TO DO:
Your answer must be a single number: how many lines of the data include "SLAGYLLSDAIDDLAVLKVLFGSSSDKYQQIAKYIEKLKKADDEEAKIIYKKIEKLIEELKEENQ".

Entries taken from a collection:
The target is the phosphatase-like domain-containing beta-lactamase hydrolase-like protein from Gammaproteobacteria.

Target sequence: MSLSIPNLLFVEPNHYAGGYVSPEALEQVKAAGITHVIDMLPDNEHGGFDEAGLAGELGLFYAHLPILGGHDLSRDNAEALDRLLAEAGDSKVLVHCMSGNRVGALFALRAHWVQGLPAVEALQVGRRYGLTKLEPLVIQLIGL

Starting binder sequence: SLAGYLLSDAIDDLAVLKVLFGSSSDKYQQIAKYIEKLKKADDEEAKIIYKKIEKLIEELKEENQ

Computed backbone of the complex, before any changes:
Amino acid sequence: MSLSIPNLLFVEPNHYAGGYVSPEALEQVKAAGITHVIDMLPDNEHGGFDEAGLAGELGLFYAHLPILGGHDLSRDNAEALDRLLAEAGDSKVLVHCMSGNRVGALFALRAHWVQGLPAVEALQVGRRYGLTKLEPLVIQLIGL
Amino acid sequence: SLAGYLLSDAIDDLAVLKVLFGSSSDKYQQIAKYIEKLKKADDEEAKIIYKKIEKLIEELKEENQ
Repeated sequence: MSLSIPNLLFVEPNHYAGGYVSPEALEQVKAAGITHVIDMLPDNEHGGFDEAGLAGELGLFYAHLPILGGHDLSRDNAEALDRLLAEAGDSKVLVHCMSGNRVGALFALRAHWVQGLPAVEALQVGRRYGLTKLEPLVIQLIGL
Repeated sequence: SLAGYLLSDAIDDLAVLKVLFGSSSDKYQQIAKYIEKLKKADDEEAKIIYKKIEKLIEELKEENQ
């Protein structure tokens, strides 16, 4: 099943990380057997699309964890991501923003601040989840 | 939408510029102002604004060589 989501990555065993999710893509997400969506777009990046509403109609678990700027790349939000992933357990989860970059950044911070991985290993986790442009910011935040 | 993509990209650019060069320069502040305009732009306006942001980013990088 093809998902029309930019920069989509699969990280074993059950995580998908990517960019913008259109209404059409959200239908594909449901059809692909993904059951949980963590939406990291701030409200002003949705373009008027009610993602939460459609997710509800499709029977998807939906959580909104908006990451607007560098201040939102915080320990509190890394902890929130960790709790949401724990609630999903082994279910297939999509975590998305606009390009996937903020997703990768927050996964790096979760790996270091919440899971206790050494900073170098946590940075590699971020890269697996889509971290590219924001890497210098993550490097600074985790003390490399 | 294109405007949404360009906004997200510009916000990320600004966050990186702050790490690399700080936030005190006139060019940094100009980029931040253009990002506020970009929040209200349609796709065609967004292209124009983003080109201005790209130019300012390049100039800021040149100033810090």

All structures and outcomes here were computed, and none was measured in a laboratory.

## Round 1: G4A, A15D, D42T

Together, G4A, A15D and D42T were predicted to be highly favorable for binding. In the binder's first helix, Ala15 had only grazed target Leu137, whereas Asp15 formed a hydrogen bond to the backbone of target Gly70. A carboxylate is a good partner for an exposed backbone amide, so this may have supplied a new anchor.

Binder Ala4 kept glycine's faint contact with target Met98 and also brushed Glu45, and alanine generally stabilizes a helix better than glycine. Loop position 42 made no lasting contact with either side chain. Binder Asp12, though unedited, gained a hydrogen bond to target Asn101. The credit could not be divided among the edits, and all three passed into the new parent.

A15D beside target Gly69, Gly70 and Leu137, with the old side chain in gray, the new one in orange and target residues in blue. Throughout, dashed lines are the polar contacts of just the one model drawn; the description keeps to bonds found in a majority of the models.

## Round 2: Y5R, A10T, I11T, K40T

ANSWER SECTION:
3